The legal challenge, which has become a political black eye for the Conservative government, was put into abeyance recently at the B.C. Supreme Court, two federal sources said Thursday.
The decision — effectively a time-out from legal proceedings — was taken because both sides were facing court-imposed deadlines to file further submissions in the case.
Don Sorochan, the lawyer for the soldiers, confirmed settlement talks are underway with the government, but declined to give details.
"When the new minister came in, we'd had approaches to talk," Sorochan said.
"We notified the court — both parties — that we were in that situation and asked that we not bother filing these further materials that had been requested by the court, and they agreed to that."
The soldiers are determined to see change, but are also interested in hearing what the government has to say, Sorochan said — especially now that Erin O'Toole, a former air force navigator, has taken over from Julian Fantino, who had a combative relationship with the veterans community.
"The lawsuit is there for one purpose only and that is to improve the benefits for a broad class of veterans," Sorochan said.
"Legal mechanisms can only go partway and the court can't impose legislation. It can declare it to be unconstitutional. To a certain extent, the relief we were seeking in court can be enhanced by discussion."
The ex-soldiers are challenging the government's 2006 overhaul of veterans benefits, alleging the so-called new veterans charter is discriminatory under the charter of rights because it does not provide the same level of support as the old pension system.
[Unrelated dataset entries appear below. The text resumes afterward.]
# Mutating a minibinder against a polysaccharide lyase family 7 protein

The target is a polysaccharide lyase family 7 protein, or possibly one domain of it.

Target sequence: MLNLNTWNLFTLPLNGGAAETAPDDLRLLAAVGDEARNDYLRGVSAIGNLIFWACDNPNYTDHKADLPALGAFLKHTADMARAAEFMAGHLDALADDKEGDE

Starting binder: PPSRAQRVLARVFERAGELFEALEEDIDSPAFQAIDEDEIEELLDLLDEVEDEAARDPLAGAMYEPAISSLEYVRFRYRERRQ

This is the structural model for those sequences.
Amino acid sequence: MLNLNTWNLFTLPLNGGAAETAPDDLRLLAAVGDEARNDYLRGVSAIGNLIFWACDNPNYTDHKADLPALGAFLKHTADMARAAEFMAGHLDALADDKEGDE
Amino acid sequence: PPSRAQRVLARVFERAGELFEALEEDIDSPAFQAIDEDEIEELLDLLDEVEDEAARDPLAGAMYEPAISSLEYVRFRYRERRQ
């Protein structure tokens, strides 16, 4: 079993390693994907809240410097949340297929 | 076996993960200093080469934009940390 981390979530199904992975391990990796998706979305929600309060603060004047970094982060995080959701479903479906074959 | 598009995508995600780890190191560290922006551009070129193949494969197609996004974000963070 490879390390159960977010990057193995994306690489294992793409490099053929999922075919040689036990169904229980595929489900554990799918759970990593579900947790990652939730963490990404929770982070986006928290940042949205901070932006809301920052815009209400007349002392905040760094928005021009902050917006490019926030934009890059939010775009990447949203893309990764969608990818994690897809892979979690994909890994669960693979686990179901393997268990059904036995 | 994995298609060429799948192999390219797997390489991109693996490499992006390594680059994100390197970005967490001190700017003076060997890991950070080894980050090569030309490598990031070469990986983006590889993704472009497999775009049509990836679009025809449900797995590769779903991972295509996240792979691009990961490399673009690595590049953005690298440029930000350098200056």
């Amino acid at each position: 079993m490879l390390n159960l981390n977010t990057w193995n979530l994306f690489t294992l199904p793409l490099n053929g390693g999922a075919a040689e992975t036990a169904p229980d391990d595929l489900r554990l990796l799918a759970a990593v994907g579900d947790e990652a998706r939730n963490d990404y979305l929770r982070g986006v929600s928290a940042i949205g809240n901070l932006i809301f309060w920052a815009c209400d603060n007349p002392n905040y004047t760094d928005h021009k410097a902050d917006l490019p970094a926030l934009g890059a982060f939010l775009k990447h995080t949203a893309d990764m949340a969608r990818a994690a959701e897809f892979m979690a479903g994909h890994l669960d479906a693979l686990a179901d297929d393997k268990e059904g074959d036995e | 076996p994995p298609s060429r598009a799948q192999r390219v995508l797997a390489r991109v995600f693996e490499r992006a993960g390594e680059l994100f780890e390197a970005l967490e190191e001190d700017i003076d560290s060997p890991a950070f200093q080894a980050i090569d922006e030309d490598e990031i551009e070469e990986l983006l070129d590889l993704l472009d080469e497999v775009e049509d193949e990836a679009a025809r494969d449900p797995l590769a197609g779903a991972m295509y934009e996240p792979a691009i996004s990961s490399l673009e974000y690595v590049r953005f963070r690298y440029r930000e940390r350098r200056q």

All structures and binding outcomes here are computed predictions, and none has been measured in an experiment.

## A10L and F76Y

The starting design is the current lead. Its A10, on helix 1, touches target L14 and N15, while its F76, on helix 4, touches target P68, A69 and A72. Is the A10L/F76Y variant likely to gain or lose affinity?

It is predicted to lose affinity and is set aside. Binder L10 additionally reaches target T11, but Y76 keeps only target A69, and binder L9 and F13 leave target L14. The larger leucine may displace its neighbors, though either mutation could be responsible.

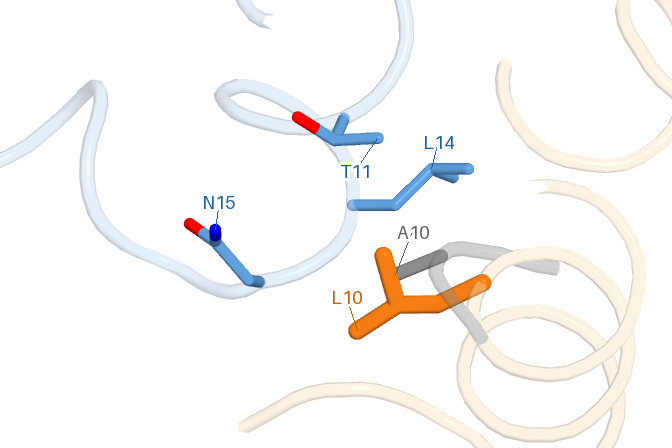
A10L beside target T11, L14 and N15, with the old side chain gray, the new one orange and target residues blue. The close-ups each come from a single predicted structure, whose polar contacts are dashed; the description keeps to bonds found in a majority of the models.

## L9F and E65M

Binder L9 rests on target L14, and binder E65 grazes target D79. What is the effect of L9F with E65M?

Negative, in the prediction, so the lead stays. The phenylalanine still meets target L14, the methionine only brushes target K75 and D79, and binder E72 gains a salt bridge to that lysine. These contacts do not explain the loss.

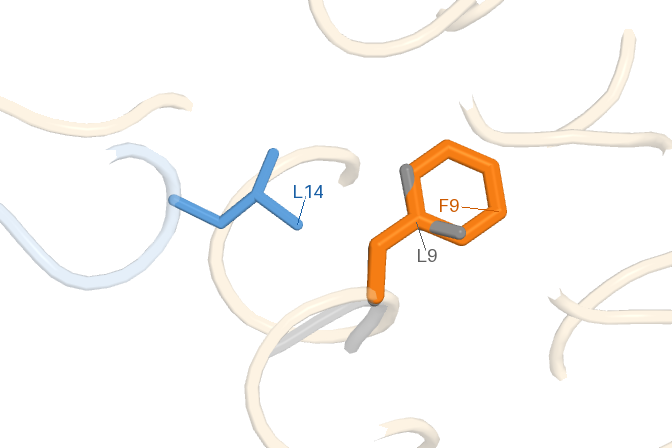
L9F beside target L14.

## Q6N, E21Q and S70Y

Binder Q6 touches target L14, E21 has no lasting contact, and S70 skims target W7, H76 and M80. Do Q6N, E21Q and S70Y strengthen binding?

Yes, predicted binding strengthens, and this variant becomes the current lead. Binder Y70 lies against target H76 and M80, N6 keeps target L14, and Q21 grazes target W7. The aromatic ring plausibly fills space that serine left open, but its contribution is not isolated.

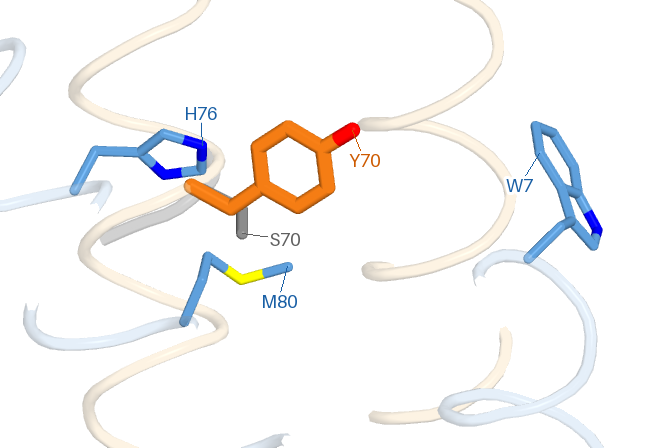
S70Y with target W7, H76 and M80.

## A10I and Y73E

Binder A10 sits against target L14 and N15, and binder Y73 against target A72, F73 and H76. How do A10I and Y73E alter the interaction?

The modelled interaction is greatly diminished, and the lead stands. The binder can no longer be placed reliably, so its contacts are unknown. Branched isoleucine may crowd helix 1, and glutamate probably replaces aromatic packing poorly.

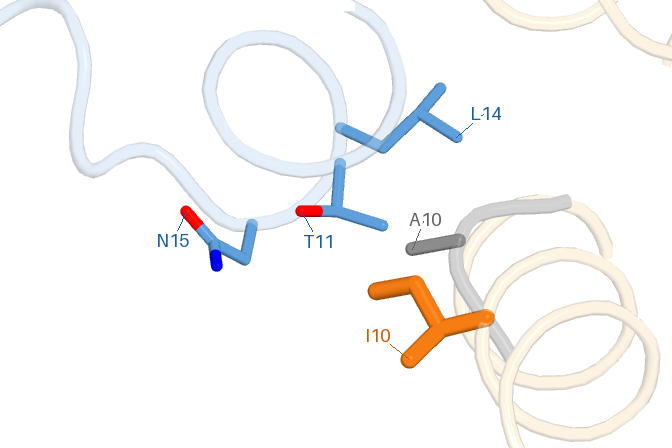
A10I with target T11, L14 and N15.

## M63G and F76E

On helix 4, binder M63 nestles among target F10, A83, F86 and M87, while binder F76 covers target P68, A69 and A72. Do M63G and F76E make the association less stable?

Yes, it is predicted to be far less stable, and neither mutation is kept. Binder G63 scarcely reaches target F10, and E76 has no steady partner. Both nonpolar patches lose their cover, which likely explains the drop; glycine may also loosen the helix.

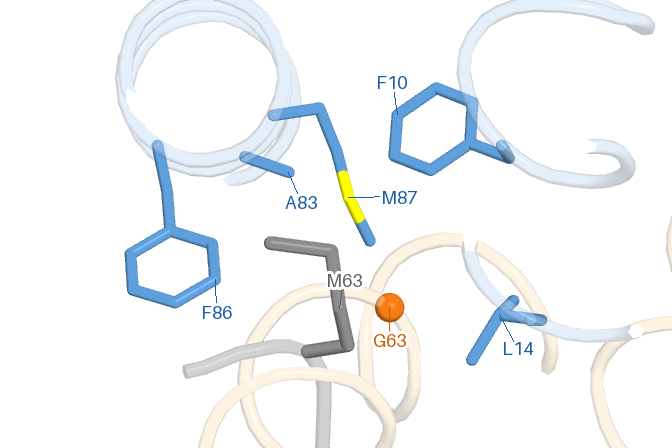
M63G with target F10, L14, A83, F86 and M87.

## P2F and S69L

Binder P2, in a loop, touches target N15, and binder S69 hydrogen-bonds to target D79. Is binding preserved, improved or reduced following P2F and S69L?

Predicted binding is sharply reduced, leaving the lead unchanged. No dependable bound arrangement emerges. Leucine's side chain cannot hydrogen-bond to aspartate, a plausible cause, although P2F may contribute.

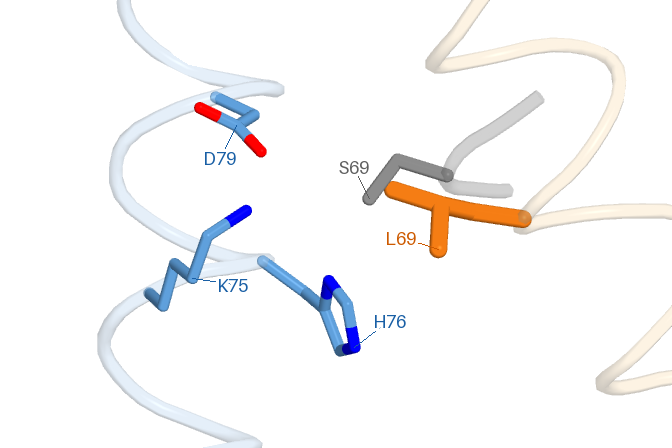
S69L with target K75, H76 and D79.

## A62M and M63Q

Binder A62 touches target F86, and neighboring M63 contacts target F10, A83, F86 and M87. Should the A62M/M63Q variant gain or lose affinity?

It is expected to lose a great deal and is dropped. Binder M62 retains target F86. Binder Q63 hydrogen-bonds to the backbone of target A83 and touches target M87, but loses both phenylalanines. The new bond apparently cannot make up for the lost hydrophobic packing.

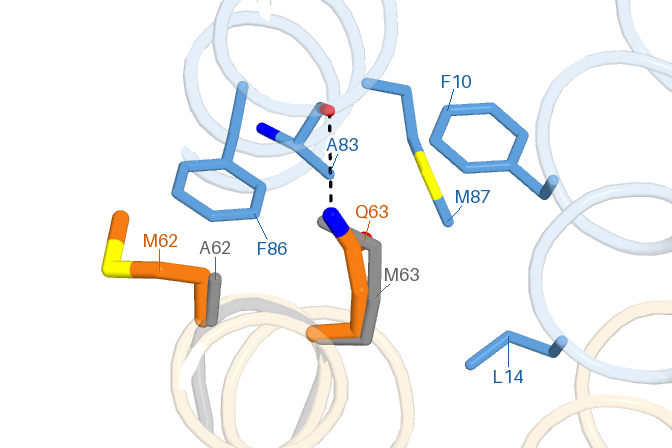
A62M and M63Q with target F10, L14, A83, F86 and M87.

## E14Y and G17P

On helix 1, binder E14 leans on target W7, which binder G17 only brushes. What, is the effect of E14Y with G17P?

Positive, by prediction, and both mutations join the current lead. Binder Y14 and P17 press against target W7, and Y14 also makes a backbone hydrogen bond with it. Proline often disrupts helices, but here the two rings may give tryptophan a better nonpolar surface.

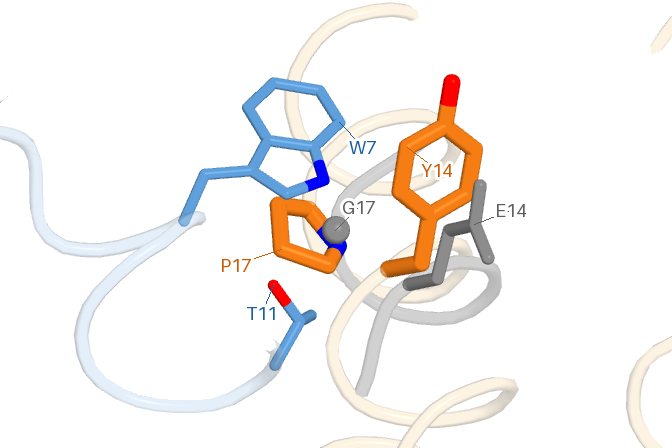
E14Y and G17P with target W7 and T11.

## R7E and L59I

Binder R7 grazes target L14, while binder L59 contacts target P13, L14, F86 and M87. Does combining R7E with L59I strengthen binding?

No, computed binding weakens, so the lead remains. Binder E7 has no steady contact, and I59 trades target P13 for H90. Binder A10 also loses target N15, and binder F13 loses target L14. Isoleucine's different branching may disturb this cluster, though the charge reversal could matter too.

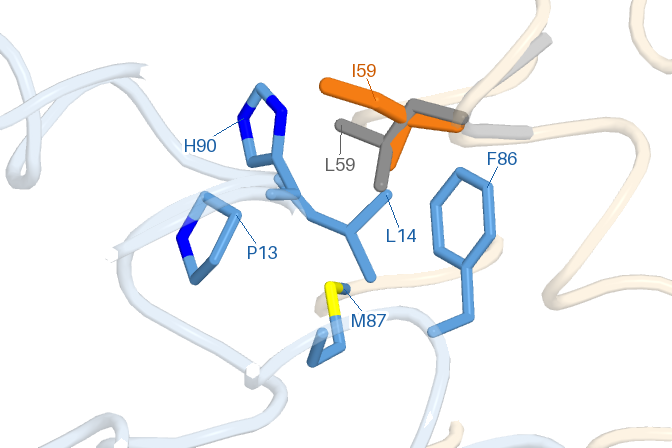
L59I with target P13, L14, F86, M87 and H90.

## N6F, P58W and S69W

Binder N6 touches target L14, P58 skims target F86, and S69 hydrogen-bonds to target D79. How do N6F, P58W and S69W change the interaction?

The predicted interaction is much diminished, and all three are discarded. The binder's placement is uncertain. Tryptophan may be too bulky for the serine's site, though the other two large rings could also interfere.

In defending the lawsuit, government lawyers outraged veterans by asserting that the federal government has no extraordinary obligation to those who've fought for the country.
They argued it is unfair to bind the current government to a system of benefits and entitlements promises made nearly a century ago by another prime minister.
Those statements have been politically toxic to the Harper government, which prides itself on supporting the troops, and has led to increasing friction with former soldiers.
Conservatives have been scrambling to fix the battered relationship ahead of the election scheduled for this fall. Plans are underway to roll out a series of measures between now and the summer.
The political campaign began on Monday in Toronto, where O'Toole announced the creation of a retirement fund for moderately and severely wounded soldiers who otherwise might spend their final years in poverty.
Federal sources said the minister would be in Halifax on Friday to announce new measures for wounded reservists and their families, giving part-time members the same access to the same benefits and support as full-time military members during their rehabilitation programs.
Such a plan would address a gap identified by the House of Commons veterans committee in a report last June.
The unequal treatment of reservists, many of whom served in Afghanistan, is another sensitive topic for the Conservatives, who have put a politically charged overhaul of the reserve force organization on hold.
National Defence was supposed to have delivered a new structure for the part-time, volunteer force by this spring's budget, but it likely won't be done until after the election, scheduled for October.